Human mast cells are usually distributed throughout normal connective tissue and produce a wide array of mediators and cell-cell signaling molecules. This variety may account for the cells’ unique features in the immune system13. Skin mast cell density is increased in psoriasis14. Expression of both CD30 and CD30L is upregulated in lesional skin, as is the density of IL–8+ mast cells. Engagement of CD30L on mast cells induces the release of several chemokines [IL–8, monocyte chemoattractant protein–1, and macrophage inflammatory protein 1β (MIP–1β)]14. Corticotropin-releasing hormone (CRH) coordinates the systemic stress response, with repercussions on the inflammatory response. Psoriasis is exacerbated by stress, and mast cells express CRH receptors and synthesize CRH15. CRH also stimulates secretion of vascular endothelial growth factor-A (VEGF-A) from mast cells through the activation of CRH receptors16. The expression of VEGF and serum levels of VEGF are related to disease activity17. Mast cells express several isoforms of VEGF1,18,19, and angiogenesis is critical for psoriasis20. Angiopoietins are the major ligands of the endothelial receptor Tie–2. Angiopoietin 1 (Ang–1) induces Tie–2 signaling and maintains vessel formation, while Ang–2 destabilizes vessels by blocking Tie–2 signaling as an antagonist of Ang–1 and acts with VEGF to initiate angiogenesis21. Ang–1 and Ang–2 and Tie–2 expression is upregulated in perivascular regions in lesional psoriatic skin22. Therefore, mast cells, which are closely associated with blood vessels and increase at angiogenic sites, can contribute to various aspects of angiogenesis19. Activation of human mast cells leads to the de novo synthesis of a wide spectrum of cytokines (e.g., TNF–α, stem cell factor)13,23 and chemokines (e.g., IL–8, MIP–1α)24. Human skin mast cells contain and release TNF–α25, thus contributing to the local production of TNF–α in psoriasis, and the IL–8 findings might explain the neutrophil infiltration in this disorder. Mast cells in psoriatic skin are strongly positive for IFN–γ26, thus contributing to Th1 polarization in this disorder. Collectively, these findings provide evidence for the important role of mast cells in the pathogenesis of psoriasis.

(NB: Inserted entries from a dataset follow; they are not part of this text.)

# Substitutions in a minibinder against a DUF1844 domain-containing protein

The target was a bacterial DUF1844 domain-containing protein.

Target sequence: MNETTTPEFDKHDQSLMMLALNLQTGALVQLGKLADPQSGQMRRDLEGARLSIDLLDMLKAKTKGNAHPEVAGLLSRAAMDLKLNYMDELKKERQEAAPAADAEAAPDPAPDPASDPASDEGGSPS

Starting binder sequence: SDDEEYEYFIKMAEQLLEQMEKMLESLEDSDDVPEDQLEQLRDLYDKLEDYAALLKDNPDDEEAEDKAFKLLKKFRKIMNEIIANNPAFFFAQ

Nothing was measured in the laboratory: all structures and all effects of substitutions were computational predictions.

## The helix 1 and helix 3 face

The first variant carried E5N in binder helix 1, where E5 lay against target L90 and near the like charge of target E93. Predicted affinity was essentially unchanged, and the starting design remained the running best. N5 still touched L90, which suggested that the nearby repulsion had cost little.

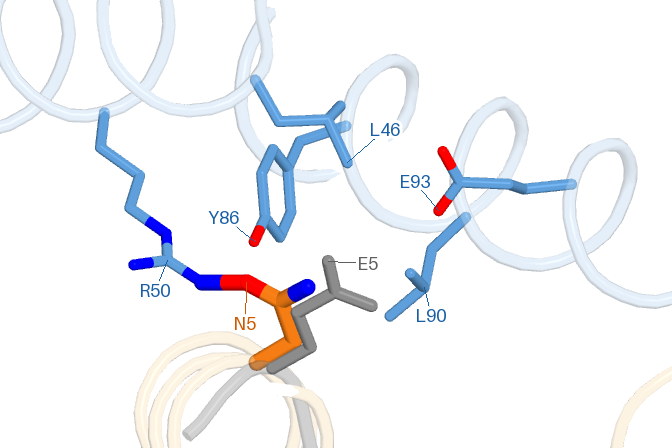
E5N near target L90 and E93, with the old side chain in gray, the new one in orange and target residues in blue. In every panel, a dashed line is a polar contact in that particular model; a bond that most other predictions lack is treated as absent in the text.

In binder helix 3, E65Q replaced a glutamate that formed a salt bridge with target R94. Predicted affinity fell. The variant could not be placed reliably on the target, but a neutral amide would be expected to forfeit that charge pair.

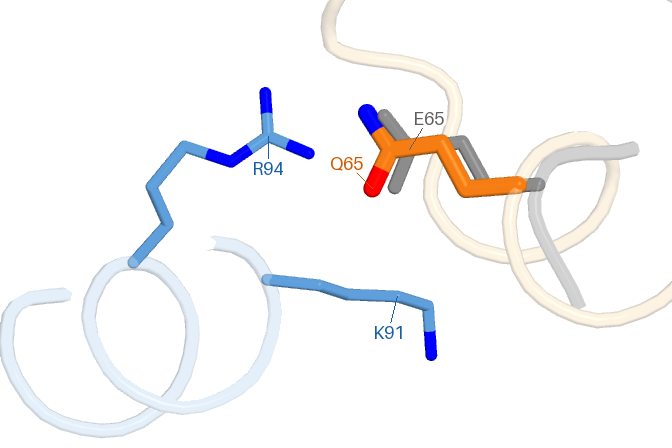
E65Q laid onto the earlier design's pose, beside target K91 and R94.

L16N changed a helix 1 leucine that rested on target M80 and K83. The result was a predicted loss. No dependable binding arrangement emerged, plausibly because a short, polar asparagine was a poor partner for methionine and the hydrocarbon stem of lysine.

The psoriatic plaque contains Th1 type cytokines (IFN–γ, IL–2, and TNF–α)27. APC infiltrating the skin lesions also contribute to the local cytokines, which include IL–18, IL–23, and TNF–α. IL–18 and IL–23 both induce IFN–γ production by Th1 cells. IL–23 is a dominant cytokine in psoriatic plaques5,28. TNF–α is a key proinflammatory cytokine with an important pathogenic role in psoriasis. The central role of TNF–α is confirmed by the therapeutic efficacy of TNF–α-targeting agents (etanercept, infliximab, and adalimumab)17.
CONCLUSIONS
An intricate network of different cell types interacts to induce chronic inflammation in psoriasis. Advances in understanding the immunopathogenesis of psoriasis have led to improvements in treatment. Targeting the TNF–α/TNF–αR system and IL–12/IL–23 clearly benefits the majority of patients with psoriatic skin lesions. Future challenges include careful monitoring of patients receiving new biologics and investigating the longterm sequelae of chronic inflammatory inhibitors as regards potential risks of infections and neoplasms. In addition, we must carry on working to define the cytokine and chemokine networks operative both upstream and downstream from TNF–α.